• [What to work on] Below is a listing to repeat exactly, with its pictures left out.

• [Source material]
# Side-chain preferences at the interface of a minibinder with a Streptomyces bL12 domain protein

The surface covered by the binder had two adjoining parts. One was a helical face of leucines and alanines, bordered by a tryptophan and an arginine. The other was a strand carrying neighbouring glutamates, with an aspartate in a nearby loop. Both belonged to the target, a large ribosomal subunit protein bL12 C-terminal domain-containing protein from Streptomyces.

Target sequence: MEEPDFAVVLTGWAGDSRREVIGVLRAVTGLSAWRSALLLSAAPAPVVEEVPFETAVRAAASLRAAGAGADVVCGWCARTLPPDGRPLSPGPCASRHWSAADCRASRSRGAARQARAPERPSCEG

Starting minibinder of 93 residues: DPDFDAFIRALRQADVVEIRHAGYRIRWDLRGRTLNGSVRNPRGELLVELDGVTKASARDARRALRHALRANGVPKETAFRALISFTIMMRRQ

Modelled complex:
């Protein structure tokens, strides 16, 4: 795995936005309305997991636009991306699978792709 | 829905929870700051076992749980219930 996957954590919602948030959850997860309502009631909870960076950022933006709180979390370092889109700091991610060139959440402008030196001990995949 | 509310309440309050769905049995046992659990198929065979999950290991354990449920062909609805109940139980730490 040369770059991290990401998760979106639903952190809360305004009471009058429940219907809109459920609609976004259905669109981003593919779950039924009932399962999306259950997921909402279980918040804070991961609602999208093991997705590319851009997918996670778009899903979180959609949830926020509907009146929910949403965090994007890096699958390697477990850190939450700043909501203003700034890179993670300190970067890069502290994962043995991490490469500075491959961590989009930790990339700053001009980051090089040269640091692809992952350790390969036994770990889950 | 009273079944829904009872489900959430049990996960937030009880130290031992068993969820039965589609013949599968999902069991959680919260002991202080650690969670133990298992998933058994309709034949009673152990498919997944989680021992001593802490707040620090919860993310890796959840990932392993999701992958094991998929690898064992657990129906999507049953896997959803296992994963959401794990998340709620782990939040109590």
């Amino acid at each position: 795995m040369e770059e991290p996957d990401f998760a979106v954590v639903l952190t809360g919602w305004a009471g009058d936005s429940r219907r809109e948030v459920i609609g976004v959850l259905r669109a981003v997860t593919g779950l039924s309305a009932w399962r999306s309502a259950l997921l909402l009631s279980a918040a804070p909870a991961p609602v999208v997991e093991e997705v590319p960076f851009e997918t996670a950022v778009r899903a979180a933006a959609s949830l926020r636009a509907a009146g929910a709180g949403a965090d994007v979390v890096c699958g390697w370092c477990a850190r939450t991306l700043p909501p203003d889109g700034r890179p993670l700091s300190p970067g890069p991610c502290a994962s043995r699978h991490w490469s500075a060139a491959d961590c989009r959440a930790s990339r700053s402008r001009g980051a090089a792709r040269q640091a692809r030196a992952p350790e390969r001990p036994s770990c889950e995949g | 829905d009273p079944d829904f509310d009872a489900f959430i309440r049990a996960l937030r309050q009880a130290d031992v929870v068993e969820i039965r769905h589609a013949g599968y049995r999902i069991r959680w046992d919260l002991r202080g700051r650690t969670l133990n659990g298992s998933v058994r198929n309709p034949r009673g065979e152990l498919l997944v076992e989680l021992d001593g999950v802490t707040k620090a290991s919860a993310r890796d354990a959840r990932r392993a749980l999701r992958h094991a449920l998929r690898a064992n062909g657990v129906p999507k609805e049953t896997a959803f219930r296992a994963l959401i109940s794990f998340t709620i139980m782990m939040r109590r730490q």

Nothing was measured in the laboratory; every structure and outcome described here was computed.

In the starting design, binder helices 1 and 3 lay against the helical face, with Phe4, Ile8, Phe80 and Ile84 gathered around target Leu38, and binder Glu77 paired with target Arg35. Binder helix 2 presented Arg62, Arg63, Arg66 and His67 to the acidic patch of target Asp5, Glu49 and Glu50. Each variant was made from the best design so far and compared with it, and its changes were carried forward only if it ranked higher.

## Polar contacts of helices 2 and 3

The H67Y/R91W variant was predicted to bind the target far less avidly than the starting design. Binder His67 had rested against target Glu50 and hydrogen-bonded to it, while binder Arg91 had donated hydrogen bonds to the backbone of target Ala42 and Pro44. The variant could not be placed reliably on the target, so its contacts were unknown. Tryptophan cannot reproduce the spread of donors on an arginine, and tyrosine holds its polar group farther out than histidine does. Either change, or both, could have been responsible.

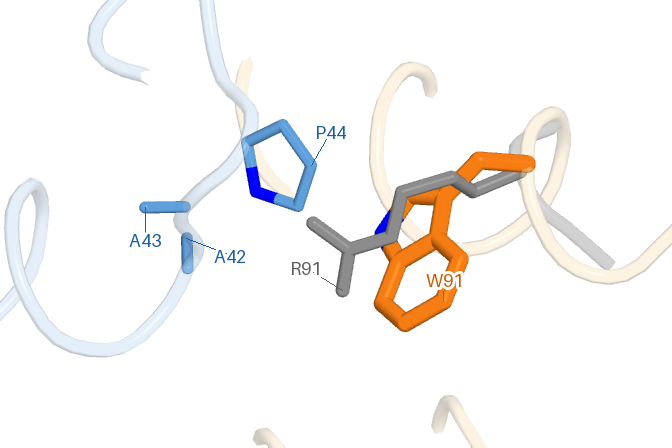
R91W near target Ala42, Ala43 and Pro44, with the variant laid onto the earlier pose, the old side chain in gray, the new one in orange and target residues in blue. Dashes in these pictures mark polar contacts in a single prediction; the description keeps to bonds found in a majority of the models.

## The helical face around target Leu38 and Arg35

• [Answer space]
# Side-chain preferences at the interface of a minibinder with a Streptomyces bL12 domain protein

The surface covered by the binder had two adjoining parts. One was a helical face of leucines and alanines, bordered by a tryptophan and an arginine. The other was a strand carrying neighbouring glutamates, with an aspartate in a nearby loop. Both belonged to the target, a large ribosomal subunit protein bL12 C-terminal domain-containing protein from Streptomyces.

Target sequence: MEEPDFAVVLTGWAGDSRREVIGVLRAVTGLSAWRSALLLSAAPAPVVEEVPFETAVRAAASLRAAGAGADVVCGWCARTLPPDGRPLSPGPCASRHWSAADCRASRSRGAARQARAPERPSCEG

Starting minibinder of 93 residues: DPDFDAFIRALRQADVVEIRHAGYRIRWDLRGRTLNGSVRNPRGELLVELDGVTKASARDARRALRHALRANGVPKETAFRALISFTIMMRRQ

Modelled complex:
């Protein structure tokens, strides 16, 4: 795995936005309305997991636009991306699978792709 | 829905929870700051076992749980219930 996957954590919602948030959850997860309502009631909870960076950022933006709180979390370092889109700091991610060139959440402008030196001990995949 | 509310309440309050769905049995046992659990198929065979999950290991354990449920062909609805109940139980730490 040369770059991290990401998760979106639903952190809360305004009471009058429940219907809109459920609609976004259905669109981003593919779950039924009932399962999306259950997921909402279980918040804070991961609602999208093991997705590319851009997918996670778009899903979180959609949830926020509907009146929910949403965090994007890096699958390697477990850190939450700043909501203003700034890179993670300190970067890069502290994962043995991490490469500075491959961590989009930790990339700053001009980051090089040269640091692809992952350790390969036994770990889950 | 009273079944829904009872489900959430049990996960937030009880130290031992068993969820039965589609013949599968999902069991959680919260002991202080650690969670133990298992998933058994309709034949009673152990498919997944989680021992001593802490707040620090919860993310890796959840990932392993999701992958094991998929690898064992657990129906999507049953896997959803296992994963959401794990998340709620782990939040109590």
């Amino acid at each position: 795995m040369e770059e991290p996957d990401f998760a979106v954590v639903l952190t809360g919602w305004a009471g009058d936005s429940r219907r809109e948030v459920i609609g976004v959850l259905r669109a981003v997860t593919g779950l039924s309305a009932w399962r999306s309502a259950l997921l909402l009631s279980a918040a804070p909870a991961p609602v999208v997991e093991e997705v590319p960076f851009e997918t996670a950022v778009r899903a979180a933006a959609s949830l926020r636009a509907a009146g929910a709180g949403a965090d994007v979390v890096c699958g390697w370092c477990a850190r939450t991306l700043p909501p203003d889109g700034r890179p993670l700091s300190p970067g890069p991610c502290a994962s043995r699978h991490w490469s500075a060139a491959d961590c989009r959440a930790s990339r700053s402008r001009g980051a090089a792709r040269q640091a692809r030196a992952p350790e390969r001990p036994s770990c889950e995949g | 829905d009273p079944d829904f509310d009872a489900f959430i309440r049990a996960l937030r309050q009880a130290d031992v929870v068993e969820i039965r769905h589609a013949g599968y049995r999902i069991r959680w046992d919260l002991r202080g700051r650690t969670l133990n659990g298992s998933v058994r198929n309709p034949r009673g065979e152990l498919l997944v076992e989680l021992d001593g999950v802490t707040k620090a290991s919860a993310r890796d354990a959840r990932r392993a749980l999701r992958h094991a449920l998929r690898a064992n062909g657990v129906p999507k609805e049953t896997a959803f219930r296992a994963l959401i109940s794990f998340t709620i139980m782990m939040r109590r730490q």

Nothing was measured in the laboratory; every structure and outcome described here was computed.

In the starting design, binder helices 1 and 3 lay against the helical face, with Phe4, Ile8, Phe80 and Ile84 gathered around target Leu38, and binder Glu77 paired with target Arg35. Binder helix 2 presented Arg62, Arg63, Arg66 and His67 to the acidic patch of target Asp5, Glu49 and Glu50. Each variant was made from the best design so far and compared with it, and its changes were carried forward only if it ranked higher.

## Polar contacts of helices 2 and 3

The H67Y/R91W variant was predicted to bind the target far less avidly than the starting design. Binder His67 had rested against target Glu50 and hydrogen-bonded to it, while binder Arg91 had donated hydrogen bonds to the backbone of target Ala42 and Pro44. The variant could not be placed reliably on the target, so its contacts were unknown. Tryptophan cannot reproduce the spread of donors on an arginine, and tyrosine holds its polar group farther out than histidine does. Either change, or both, could have been responsible.

R91W near target Ala42, Ala43 and Pro44, with the variant laid onto the earlier pose, the old side chain in gray, the new one in orange and target residues in blue. Dashes in these pictures mark polar contacts in a single prediction; the description keeps to bonds found in a majority of the models.

## The helical face around target Leu38 and Arg35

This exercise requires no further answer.